▶ THE PROBLEM: Look for "bond" in each line of the records, and copy the lines that have it.

[Dataset items]
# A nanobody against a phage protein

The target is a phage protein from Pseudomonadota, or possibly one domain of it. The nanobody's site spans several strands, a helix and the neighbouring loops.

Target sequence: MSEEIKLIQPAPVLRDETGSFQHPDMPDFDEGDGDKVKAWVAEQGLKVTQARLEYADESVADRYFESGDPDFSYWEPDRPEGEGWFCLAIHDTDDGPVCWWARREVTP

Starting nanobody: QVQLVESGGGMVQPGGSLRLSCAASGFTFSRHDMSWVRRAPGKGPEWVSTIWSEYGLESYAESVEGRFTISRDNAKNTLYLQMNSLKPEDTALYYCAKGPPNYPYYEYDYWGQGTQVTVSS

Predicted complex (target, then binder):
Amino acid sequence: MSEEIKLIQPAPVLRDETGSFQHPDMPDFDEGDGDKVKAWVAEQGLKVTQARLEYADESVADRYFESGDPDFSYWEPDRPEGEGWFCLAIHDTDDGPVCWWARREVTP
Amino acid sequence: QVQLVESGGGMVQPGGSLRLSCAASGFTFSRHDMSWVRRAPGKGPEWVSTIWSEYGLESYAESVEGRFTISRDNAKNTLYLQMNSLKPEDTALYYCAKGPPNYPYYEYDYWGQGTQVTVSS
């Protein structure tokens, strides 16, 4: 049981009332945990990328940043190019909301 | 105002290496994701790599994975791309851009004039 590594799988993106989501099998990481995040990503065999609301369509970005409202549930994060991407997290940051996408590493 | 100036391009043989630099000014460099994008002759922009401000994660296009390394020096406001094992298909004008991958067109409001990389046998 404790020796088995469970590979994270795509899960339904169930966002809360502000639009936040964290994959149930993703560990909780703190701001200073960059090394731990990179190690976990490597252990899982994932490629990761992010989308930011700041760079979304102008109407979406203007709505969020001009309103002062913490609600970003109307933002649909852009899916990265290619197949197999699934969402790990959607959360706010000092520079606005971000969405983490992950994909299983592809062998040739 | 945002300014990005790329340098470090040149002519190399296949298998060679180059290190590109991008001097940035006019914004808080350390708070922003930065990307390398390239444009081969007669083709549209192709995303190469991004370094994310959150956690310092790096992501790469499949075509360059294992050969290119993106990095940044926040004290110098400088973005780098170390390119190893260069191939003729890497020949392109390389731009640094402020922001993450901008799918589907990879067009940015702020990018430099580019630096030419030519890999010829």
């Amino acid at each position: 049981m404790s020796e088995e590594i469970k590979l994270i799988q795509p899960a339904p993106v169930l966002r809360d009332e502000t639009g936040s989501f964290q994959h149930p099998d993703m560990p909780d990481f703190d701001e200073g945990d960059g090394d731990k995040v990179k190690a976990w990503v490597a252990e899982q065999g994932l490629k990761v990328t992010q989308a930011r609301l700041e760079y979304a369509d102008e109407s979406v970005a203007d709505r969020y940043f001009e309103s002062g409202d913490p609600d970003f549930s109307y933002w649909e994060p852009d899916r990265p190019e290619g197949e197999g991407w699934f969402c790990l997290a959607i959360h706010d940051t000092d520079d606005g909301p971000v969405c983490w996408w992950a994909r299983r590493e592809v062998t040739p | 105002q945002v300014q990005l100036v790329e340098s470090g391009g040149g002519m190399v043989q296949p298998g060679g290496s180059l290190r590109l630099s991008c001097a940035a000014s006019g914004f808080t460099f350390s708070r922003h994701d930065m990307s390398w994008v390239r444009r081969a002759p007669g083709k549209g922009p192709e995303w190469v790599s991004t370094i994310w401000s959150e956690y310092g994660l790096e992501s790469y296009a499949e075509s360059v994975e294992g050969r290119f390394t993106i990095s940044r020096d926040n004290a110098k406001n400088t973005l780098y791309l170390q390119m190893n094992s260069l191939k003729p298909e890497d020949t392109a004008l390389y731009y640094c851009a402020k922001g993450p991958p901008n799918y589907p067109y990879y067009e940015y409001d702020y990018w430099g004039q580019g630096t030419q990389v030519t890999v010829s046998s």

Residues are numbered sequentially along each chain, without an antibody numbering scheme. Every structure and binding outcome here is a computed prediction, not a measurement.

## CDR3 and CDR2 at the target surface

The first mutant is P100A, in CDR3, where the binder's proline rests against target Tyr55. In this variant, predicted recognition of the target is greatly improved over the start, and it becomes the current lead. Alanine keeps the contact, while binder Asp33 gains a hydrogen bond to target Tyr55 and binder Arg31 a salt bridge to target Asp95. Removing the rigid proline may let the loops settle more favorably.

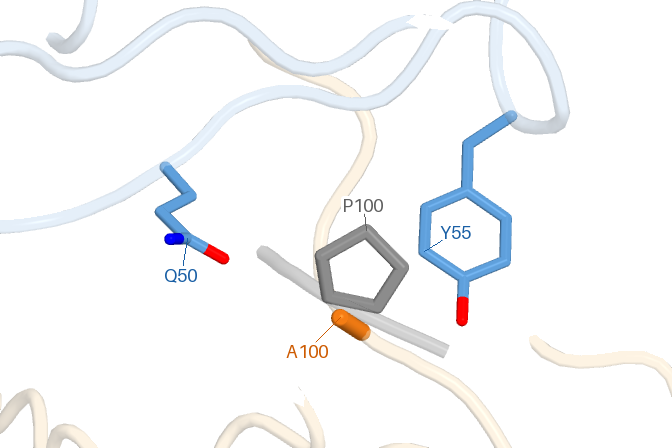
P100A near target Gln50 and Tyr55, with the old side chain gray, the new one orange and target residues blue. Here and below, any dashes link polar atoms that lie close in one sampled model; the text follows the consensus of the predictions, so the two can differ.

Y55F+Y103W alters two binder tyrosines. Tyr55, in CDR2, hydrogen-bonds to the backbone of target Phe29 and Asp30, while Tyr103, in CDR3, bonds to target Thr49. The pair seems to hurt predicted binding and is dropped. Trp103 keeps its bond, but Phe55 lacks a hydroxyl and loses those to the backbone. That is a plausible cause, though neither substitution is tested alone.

▶ ANSWER SECTION:
The first mutant is P100A, in CDR3, where the binder's proline rests against target Tyr55. In this variant, predicted recognition of the target is greatly improved over the start, and it becomes the current lead. Alanine keeps the contact, while binder Asp33 gains a hydrogen bond to target Tyr55 and binder Arg31 a salt bridge to target Asp95. Removing the rigid proline may let the loops settle more favorably.
Y55F+Y103W alters two binder tyrosines. Tyr55, in CDR2, hydrogen-bonds to the backbone of target Phe29 and Asp30, while Tyr103, in CDR3, bonds to target Thr49. The pair seems to hurt predicted binding and is dropped. Trp103 keeps its bond, but Phe55 lacks a hydroxyl and loses those to the backbone. That is a plausible cause, though neither substitution is tested alone.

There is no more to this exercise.